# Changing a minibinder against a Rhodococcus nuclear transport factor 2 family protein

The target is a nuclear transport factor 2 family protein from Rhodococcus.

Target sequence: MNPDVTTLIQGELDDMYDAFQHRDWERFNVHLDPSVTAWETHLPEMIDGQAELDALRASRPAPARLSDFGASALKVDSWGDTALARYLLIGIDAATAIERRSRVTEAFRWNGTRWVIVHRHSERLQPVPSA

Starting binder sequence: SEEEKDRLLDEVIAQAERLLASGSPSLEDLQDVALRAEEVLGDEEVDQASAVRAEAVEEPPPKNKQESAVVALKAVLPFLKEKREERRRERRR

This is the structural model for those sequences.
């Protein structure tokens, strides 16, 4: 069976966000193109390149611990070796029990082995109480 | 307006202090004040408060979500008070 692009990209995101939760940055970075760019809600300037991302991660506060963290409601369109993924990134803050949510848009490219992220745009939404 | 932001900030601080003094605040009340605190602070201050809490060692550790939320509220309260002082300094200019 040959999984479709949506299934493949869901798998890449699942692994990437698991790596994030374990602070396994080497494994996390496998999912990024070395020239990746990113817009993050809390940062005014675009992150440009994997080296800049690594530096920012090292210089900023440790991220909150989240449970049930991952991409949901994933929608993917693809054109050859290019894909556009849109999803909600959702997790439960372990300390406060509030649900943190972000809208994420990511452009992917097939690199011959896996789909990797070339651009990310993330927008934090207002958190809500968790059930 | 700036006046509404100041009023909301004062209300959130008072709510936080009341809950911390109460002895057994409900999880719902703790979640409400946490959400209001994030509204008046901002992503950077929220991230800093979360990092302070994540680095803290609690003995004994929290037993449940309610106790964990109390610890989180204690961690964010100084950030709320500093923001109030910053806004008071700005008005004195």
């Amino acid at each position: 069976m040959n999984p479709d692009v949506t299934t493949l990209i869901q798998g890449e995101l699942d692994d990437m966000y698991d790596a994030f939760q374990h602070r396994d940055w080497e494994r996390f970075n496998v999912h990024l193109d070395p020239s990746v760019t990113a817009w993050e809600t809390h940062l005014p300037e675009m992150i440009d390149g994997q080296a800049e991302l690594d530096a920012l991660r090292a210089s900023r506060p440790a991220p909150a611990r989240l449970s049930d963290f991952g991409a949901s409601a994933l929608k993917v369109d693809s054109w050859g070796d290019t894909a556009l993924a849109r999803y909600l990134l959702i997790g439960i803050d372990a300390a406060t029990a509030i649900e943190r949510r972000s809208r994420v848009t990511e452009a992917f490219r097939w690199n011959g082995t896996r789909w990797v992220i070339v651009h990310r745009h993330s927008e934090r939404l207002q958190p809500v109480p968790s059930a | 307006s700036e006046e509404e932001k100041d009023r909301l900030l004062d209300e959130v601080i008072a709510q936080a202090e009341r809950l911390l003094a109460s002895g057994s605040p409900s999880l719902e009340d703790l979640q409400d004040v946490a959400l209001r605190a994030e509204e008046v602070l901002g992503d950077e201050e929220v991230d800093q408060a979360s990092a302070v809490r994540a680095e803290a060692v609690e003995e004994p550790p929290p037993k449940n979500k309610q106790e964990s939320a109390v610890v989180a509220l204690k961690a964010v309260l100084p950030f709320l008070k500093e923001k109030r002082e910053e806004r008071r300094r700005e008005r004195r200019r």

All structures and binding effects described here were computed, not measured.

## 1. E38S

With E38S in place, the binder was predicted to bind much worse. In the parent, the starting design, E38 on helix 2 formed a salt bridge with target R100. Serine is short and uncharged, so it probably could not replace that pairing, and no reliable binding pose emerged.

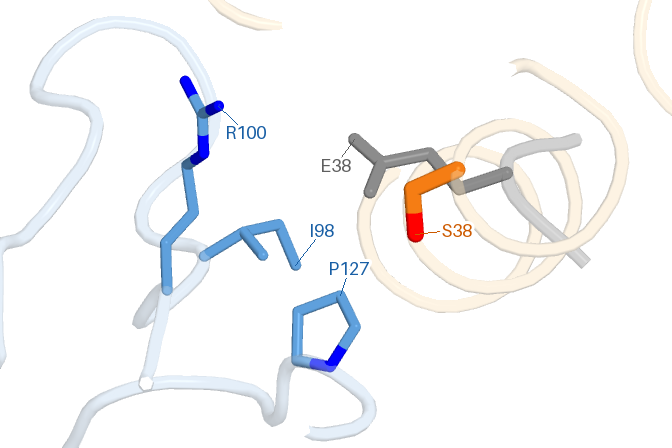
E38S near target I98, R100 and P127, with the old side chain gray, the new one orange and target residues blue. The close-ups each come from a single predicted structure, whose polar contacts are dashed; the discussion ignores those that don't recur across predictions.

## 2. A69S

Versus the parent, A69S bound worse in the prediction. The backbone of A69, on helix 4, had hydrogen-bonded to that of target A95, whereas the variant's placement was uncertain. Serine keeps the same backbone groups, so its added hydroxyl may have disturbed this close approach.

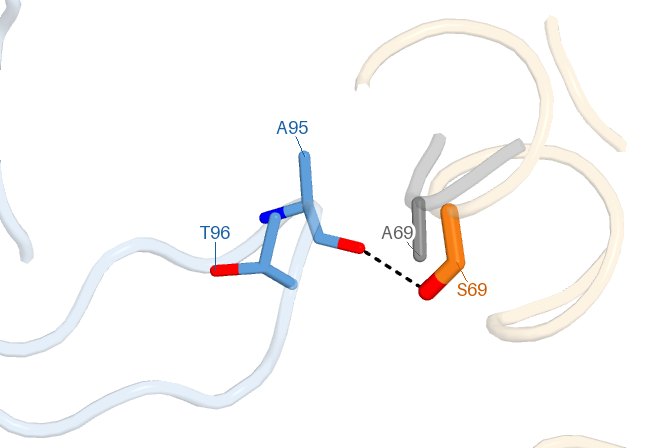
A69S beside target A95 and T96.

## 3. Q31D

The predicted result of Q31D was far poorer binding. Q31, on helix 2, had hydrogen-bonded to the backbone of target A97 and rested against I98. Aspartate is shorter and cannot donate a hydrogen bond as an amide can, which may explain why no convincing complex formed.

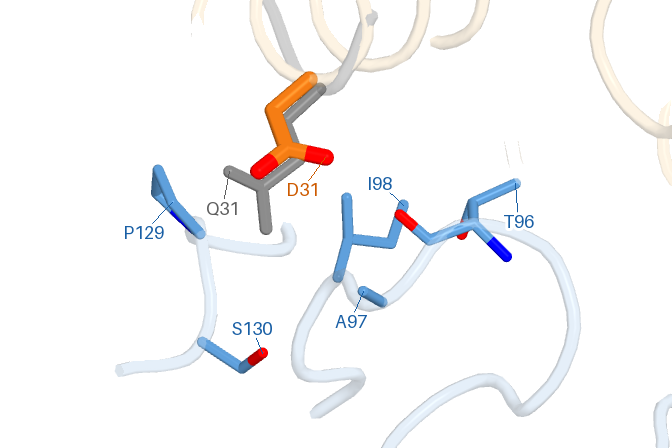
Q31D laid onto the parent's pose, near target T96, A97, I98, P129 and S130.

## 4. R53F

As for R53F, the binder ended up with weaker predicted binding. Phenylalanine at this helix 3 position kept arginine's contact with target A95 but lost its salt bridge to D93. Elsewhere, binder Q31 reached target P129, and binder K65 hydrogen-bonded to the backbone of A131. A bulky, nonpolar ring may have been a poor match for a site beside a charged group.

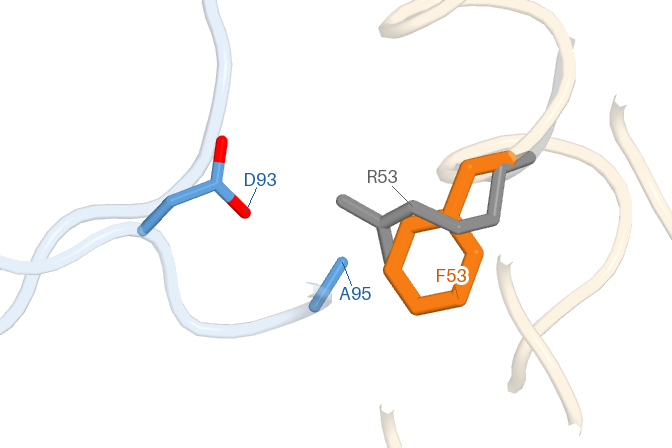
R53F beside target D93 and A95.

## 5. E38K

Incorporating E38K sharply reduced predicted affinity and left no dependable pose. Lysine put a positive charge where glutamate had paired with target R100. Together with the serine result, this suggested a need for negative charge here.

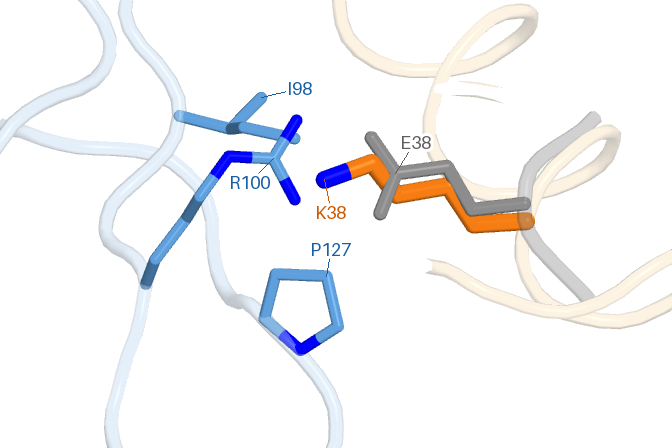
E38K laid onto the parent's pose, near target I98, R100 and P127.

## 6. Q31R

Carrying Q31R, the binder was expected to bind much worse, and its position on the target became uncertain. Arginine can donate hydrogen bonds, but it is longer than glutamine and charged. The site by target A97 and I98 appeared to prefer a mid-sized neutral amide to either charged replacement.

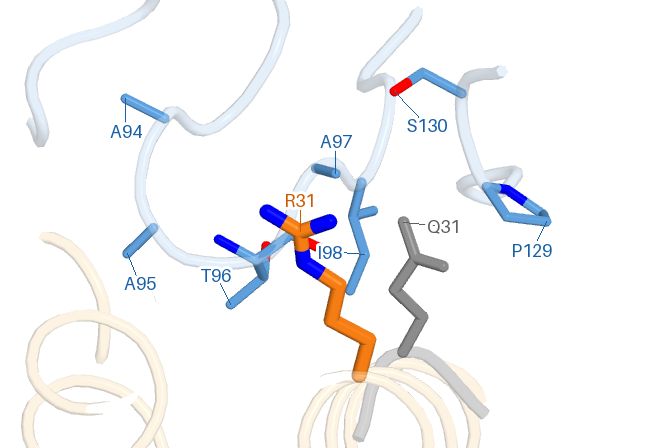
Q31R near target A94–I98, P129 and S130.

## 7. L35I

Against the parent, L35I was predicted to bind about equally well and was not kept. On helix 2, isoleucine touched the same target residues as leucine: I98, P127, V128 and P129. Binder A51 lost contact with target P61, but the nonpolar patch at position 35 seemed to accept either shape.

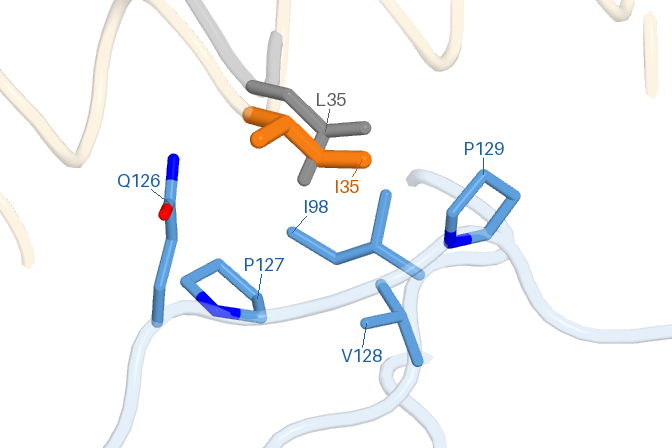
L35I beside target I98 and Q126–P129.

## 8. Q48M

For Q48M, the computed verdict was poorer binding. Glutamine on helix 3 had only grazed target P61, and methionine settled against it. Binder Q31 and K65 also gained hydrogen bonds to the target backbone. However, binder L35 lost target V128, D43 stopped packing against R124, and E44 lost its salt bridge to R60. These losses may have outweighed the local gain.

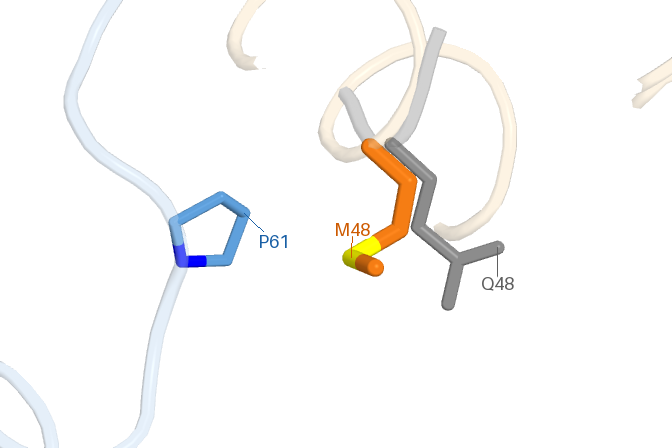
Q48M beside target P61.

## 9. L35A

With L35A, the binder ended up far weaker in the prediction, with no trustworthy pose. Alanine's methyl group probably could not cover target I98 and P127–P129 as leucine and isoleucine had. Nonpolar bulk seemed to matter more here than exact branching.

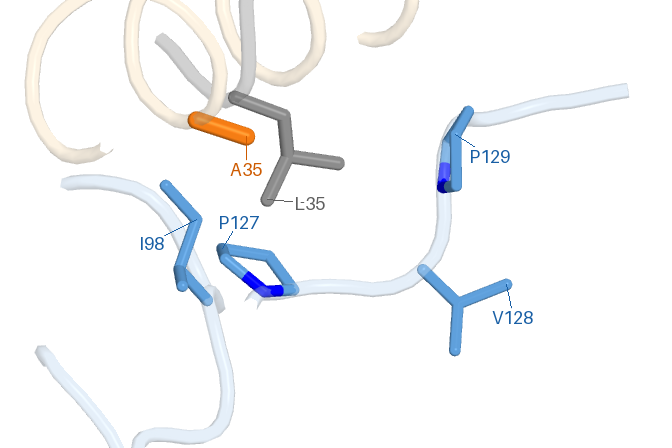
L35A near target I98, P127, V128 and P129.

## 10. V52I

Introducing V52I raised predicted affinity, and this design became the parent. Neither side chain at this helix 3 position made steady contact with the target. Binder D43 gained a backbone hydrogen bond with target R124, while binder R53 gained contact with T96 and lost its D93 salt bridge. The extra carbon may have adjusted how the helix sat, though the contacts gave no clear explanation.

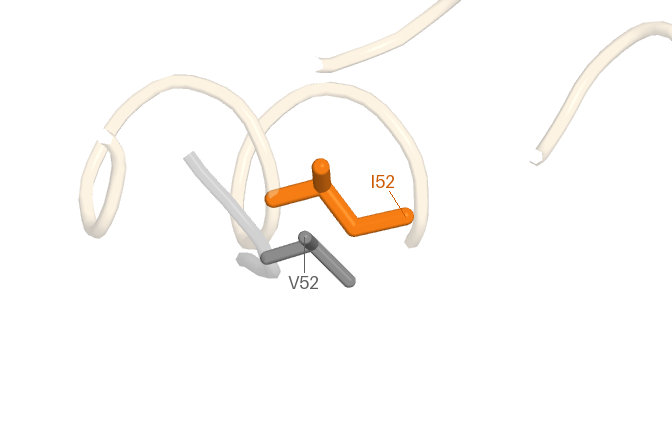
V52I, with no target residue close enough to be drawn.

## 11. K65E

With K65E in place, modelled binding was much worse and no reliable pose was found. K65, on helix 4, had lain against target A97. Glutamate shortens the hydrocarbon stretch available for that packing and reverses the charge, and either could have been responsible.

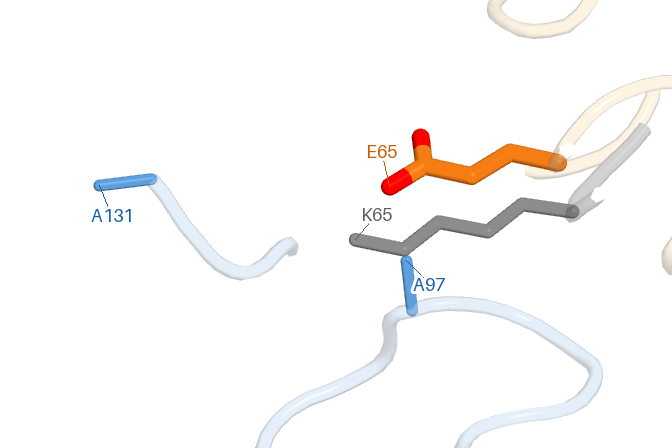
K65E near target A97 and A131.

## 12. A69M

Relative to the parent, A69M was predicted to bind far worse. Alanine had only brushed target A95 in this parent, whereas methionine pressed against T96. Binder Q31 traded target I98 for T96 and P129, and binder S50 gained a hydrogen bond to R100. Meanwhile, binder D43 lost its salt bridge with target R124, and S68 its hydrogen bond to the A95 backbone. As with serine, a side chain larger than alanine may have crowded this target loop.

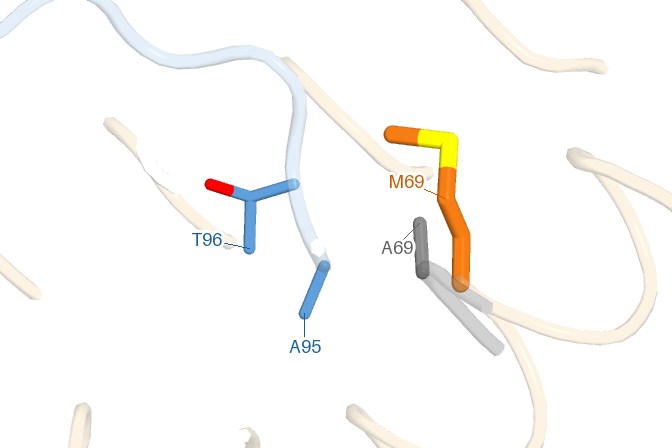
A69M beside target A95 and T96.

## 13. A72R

════

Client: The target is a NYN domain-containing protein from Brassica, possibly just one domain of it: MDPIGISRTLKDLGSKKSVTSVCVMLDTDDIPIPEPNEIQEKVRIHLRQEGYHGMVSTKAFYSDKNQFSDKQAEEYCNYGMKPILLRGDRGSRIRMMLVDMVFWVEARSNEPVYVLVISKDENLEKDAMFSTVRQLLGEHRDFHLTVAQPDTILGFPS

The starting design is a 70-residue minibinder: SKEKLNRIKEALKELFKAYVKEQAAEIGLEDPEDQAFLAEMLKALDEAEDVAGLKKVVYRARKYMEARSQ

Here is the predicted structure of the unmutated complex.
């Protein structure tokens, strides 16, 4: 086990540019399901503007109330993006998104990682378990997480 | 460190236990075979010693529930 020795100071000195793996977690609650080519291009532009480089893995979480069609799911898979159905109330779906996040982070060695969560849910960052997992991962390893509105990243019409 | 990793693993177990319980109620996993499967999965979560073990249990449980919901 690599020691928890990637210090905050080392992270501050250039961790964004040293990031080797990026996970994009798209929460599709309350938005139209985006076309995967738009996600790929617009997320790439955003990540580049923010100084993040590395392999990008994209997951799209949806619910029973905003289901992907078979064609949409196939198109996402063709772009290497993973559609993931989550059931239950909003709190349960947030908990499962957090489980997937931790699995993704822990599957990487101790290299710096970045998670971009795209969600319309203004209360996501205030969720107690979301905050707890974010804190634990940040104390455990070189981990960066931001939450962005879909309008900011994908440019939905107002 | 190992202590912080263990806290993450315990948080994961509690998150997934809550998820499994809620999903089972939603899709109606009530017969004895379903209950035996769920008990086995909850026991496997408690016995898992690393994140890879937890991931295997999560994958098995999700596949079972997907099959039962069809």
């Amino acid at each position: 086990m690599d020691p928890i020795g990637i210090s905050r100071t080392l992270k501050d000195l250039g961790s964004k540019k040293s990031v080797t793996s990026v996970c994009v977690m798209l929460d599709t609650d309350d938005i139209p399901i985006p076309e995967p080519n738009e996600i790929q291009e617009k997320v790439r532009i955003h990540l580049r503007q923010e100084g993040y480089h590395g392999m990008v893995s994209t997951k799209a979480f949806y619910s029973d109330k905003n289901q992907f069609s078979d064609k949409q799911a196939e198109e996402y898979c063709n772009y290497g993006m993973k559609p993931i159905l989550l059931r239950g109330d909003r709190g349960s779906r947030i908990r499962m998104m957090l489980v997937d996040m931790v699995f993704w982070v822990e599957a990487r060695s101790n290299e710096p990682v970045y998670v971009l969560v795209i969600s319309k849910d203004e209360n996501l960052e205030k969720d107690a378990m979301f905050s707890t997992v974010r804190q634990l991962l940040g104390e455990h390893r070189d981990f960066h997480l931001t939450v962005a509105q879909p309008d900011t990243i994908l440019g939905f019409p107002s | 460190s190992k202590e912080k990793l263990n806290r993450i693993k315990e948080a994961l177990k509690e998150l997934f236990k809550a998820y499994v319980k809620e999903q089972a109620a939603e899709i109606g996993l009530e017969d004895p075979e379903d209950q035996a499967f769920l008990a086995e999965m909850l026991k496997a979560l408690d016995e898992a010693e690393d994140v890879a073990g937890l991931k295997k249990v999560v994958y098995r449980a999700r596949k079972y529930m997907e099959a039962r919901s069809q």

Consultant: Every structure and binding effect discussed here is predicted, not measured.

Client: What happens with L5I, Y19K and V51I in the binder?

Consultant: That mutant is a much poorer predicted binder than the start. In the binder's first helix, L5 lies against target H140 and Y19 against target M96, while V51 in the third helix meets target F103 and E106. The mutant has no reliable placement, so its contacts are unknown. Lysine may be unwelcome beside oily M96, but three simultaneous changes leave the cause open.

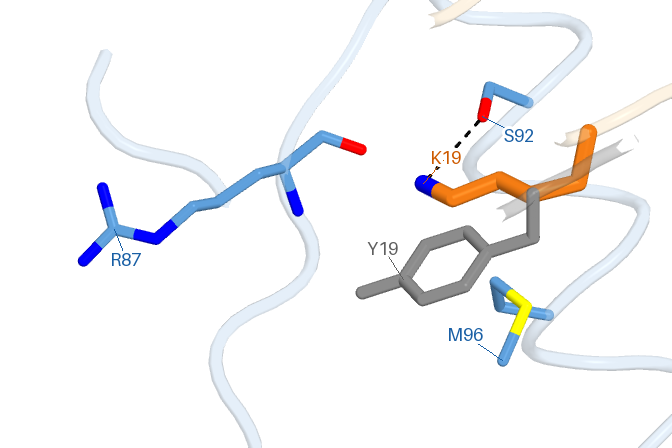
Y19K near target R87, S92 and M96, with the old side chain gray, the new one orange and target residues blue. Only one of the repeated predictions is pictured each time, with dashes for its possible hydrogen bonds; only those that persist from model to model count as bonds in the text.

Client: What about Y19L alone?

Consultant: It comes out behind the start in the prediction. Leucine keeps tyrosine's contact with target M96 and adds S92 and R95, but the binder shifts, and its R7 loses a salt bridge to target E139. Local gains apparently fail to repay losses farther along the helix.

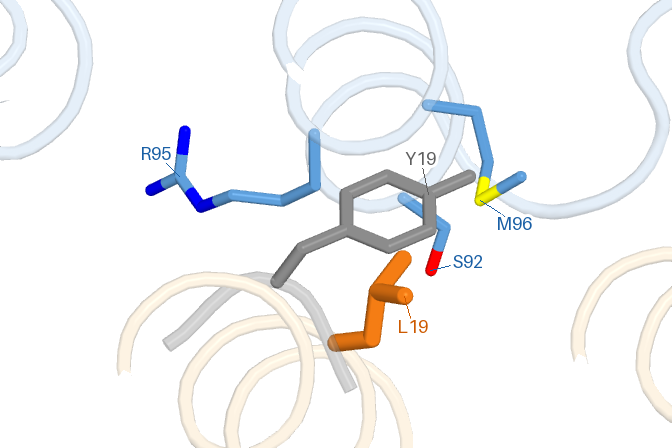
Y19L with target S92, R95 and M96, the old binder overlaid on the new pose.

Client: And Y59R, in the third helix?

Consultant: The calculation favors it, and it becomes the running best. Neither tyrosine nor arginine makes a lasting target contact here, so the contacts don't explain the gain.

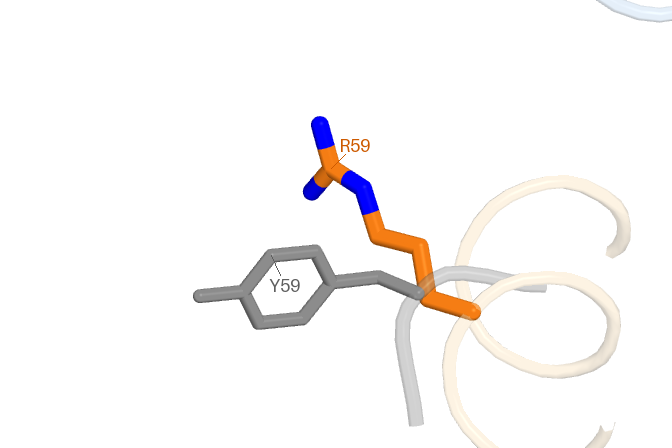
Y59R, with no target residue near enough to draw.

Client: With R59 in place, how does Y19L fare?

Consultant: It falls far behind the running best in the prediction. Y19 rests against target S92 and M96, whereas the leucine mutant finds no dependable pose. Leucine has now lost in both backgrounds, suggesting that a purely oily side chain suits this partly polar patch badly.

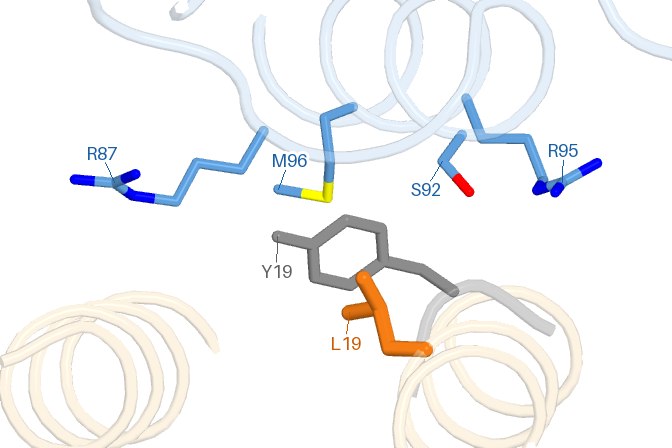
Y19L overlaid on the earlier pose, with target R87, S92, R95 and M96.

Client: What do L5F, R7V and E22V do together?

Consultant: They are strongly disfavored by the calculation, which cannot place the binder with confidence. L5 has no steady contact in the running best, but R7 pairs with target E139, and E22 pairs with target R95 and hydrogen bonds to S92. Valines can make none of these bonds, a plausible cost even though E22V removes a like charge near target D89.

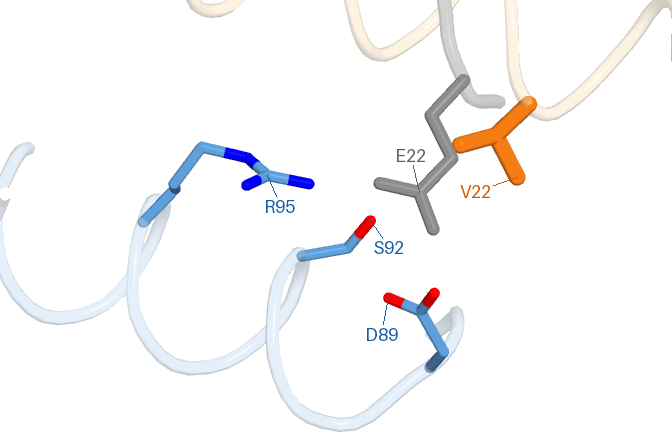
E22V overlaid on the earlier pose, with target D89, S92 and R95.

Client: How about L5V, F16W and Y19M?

════

> _PROBLEM STATEMENT_: Would you please copy exactly the part of the entries above that begins at the line containing "# Changing a" and ends at the line containing "This is the", both lines included?

> _WRITTEN ANSWER_:
# Changing a minibinder against a Rhodococcus nuclear transport factor 2 family protein

The target is a nuclear transport factor 2 family protein from Rhodococcus.

Target sequence: MNPDVTTLIQGELDDMYDAFQHRDWERFNVHLDPSVTAWETHLPEMIDGQAELDALRASRPAPARLSDFGASALKVDSWGDTALARYLLIGIDAATAIERRSRVTEAFRWNGTRWVIVHRHSERLQPVPSA

Starting binder sequence: SEEEKDRLLDEVIAQAERLLASGSPSLEDLQDVALRAEEVLGDEEVDQASAVRAEAVEEPPPKNKQESAVVALKAVLPFLKEKREERRRERRR

This is the structural model for those sequences.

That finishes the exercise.